**EXERCISE GOAL**
The lines you need are those holding the word "MSERERENRRLLRAYLRIFLESARNGQLYIGFFAARELRRIGLEEEARWFRELAYGEREEAIEAIKARLRQ"; pull them from the material.

**RAW DATA**
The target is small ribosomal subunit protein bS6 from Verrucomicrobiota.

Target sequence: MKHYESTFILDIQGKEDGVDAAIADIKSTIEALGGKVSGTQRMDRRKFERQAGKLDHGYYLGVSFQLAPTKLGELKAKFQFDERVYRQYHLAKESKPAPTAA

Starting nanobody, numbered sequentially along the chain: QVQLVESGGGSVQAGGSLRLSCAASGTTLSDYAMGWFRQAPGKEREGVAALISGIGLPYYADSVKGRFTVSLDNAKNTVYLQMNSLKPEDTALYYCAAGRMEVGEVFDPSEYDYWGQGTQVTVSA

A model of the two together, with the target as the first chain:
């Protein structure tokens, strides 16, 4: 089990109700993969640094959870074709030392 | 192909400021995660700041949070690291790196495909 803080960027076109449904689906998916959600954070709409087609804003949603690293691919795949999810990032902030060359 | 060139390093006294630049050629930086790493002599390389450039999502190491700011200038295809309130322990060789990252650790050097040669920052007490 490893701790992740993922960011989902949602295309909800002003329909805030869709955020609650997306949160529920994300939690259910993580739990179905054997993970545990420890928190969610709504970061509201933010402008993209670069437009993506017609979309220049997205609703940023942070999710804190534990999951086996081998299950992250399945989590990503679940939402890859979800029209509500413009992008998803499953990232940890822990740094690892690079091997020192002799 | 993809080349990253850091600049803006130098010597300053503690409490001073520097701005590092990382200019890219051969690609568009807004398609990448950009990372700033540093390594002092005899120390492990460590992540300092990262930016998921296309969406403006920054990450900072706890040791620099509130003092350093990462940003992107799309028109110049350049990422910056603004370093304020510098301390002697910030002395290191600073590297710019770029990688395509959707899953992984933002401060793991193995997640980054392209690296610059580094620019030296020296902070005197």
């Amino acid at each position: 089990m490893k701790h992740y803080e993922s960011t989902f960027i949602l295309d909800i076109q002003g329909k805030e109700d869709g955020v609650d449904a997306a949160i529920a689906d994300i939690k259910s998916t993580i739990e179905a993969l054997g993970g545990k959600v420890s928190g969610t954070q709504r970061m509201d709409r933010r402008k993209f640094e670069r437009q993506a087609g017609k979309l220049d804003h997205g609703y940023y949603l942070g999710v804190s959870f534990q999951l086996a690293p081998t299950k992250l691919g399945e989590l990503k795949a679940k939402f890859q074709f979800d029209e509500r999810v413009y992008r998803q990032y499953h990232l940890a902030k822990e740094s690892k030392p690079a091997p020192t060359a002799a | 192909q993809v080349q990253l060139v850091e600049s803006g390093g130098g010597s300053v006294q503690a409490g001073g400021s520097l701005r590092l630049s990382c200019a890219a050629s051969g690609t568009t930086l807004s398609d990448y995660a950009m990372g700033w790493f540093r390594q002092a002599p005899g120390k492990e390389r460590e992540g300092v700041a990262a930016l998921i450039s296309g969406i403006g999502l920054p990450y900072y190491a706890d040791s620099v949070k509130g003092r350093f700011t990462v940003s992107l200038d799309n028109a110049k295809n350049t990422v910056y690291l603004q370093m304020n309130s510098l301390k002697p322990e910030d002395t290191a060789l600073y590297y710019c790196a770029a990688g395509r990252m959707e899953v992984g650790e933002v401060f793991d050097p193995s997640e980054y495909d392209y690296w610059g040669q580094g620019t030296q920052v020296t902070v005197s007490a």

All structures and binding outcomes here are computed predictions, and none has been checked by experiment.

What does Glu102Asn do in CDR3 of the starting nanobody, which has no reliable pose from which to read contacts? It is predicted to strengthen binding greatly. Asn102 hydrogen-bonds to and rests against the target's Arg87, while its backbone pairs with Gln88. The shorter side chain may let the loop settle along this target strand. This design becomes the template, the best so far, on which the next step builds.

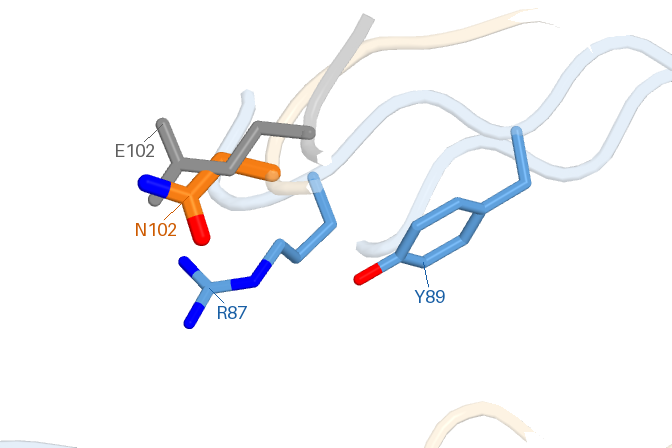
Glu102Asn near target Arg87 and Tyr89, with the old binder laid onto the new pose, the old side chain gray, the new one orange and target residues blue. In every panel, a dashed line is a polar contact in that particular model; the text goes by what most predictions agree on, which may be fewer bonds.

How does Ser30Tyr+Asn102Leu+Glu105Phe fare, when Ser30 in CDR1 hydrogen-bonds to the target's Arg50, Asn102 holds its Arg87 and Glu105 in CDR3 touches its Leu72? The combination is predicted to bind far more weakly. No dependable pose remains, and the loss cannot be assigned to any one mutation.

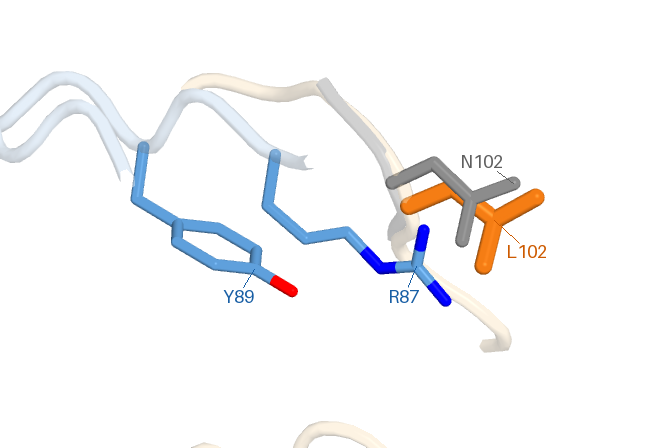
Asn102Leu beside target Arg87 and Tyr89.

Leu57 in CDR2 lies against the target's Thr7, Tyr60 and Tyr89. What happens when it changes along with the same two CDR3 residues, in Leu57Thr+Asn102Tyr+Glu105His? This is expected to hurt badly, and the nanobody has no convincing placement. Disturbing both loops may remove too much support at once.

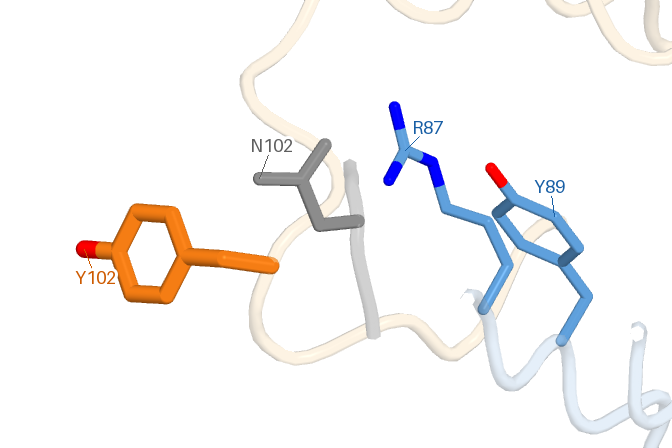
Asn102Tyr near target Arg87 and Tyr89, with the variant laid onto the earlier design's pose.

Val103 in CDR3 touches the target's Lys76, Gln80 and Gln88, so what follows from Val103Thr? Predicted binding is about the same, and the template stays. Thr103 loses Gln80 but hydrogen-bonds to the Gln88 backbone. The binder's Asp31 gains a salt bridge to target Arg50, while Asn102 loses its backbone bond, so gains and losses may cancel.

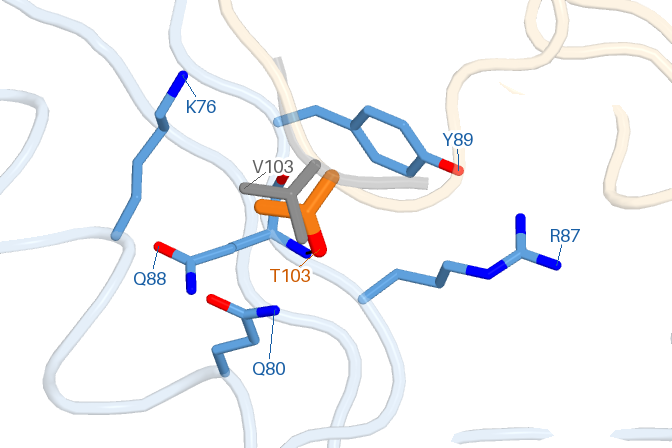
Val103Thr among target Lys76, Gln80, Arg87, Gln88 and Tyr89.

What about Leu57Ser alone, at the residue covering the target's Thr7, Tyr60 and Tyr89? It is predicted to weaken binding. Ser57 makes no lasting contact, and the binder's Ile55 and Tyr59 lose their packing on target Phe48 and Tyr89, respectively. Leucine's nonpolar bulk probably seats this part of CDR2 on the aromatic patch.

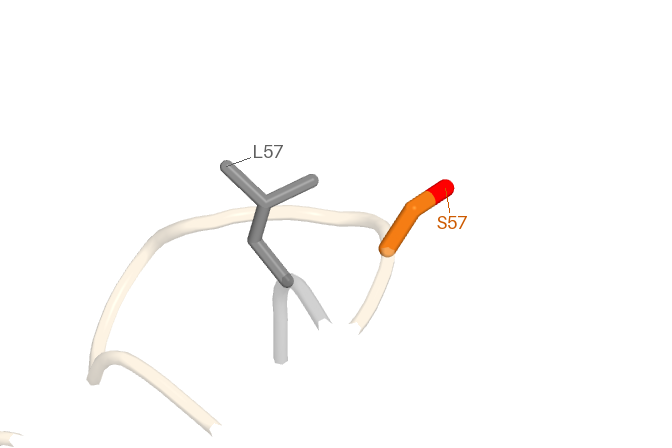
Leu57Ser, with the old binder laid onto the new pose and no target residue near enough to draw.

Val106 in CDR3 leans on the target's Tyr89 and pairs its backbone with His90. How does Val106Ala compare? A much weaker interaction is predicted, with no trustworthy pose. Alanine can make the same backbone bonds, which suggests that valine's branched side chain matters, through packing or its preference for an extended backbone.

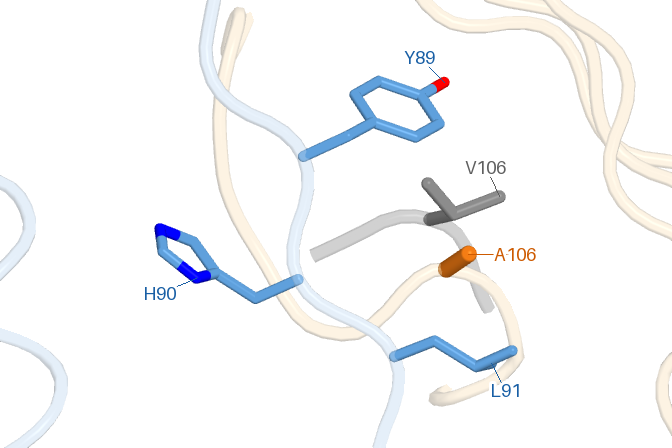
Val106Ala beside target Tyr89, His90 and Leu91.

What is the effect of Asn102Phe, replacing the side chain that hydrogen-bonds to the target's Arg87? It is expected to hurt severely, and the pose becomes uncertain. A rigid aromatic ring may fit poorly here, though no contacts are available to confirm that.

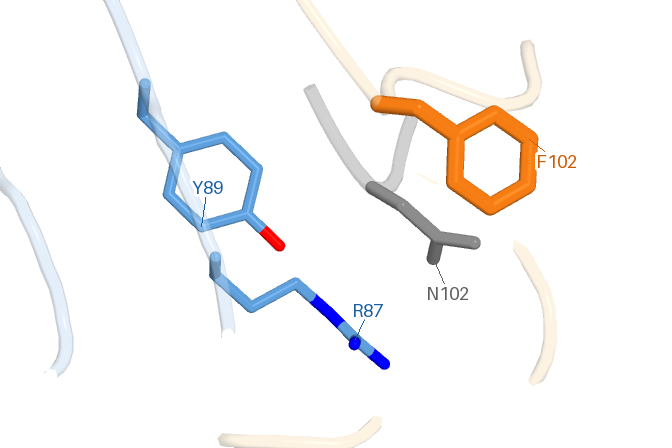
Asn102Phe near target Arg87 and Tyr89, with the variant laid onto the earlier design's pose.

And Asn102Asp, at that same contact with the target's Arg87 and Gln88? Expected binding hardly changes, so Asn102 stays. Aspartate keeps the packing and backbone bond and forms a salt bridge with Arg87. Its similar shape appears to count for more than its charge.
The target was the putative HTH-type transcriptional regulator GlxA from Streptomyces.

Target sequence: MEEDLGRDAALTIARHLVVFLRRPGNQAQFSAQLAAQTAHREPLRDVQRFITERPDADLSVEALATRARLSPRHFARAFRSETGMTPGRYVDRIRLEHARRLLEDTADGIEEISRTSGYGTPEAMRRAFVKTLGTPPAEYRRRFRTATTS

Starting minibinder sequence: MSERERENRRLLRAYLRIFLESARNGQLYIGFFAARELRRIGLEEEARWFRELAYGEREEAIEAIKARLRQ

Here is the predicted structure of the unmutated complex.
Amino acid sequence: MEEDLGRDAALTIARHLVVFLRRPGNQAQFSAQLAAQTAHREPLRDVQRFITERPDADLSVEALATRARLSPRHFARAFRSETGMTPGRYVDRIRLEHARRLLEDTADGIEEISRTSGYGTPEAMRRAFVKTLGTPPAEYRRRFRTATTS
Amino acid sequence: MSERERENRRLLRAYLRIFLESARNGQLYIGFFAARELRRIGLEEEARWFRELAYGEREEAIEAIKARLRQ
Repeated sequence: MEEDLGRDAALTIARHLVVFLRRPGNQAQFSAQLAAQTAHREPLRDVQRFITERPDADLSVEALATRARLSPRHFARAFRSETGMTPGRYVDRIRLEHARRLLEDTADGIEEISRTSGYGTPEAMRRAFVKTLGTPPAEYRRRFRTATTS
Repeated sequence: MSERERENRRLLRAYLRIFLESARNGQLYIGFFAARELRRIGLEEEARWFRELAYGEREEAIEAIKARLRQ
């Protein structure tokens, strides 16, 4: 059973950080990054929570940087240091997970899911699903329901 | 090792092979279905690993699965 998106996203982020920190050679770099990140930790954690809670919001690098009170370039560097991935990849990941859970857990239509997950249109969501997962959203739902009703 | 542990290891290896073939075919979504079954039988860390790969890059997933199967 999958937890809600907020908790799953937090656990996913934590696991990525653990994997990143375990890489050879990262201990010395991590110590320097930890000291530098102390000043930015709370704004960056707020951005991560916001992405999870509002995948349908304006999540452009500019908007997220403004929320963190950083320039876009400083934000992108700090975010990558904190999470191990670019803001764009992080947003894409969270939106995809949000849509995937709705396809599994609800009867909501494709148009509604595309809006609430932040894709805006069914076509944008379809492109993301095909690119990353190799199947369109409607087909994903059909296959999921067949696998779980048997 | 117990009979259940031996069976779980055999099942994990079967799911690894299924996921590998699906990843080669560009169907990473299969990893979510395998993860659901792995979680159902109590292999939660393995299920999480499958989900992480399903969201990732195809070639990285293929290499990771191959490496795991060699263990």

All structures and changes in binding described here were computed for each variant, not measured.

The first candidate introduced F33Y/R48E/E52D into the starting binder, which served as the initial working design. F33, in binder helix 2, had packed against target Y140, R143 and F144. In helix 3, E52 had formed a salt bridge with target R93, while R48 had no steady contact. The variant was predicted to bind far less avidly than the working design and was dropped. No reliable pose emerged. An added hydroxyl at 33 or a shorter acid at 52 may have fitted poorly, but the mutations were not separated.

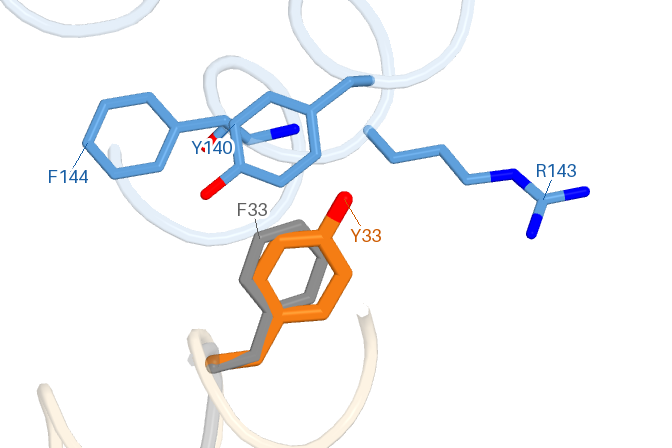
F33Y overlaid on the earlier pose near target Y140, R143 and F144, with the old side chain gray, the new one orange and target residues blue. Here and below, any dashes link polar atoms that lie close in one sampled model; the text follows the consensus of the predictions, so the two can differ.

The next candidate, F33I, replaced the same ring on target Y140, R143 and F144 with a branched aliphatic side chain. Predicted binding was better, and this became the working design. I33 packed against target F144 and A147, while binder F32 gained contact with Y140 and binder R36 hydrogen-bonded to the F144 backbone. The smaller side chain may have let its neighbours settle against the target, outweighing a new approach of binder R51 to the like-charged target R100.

**RESPONSE**
Starting minibinder sequence: MSERERENRRLLRAYLRIFLESARNGQLYIGFFAARELRRIGLEEEARWFRELAYGEREEAIEAIKARLRQ
Amino acid sequence: MSERERENRRLLRAYLRIFLESARNGQLYIGFFAARELRRIGLEEEARWFRELAYGEREEAIEAIKARLRQ
Repeated sequence: MSERERENRRLLRAYLRIFLESARNGQLYIGFFAARELRRIGLEEEARWFRELAYGEREEAIEAIKARLRQ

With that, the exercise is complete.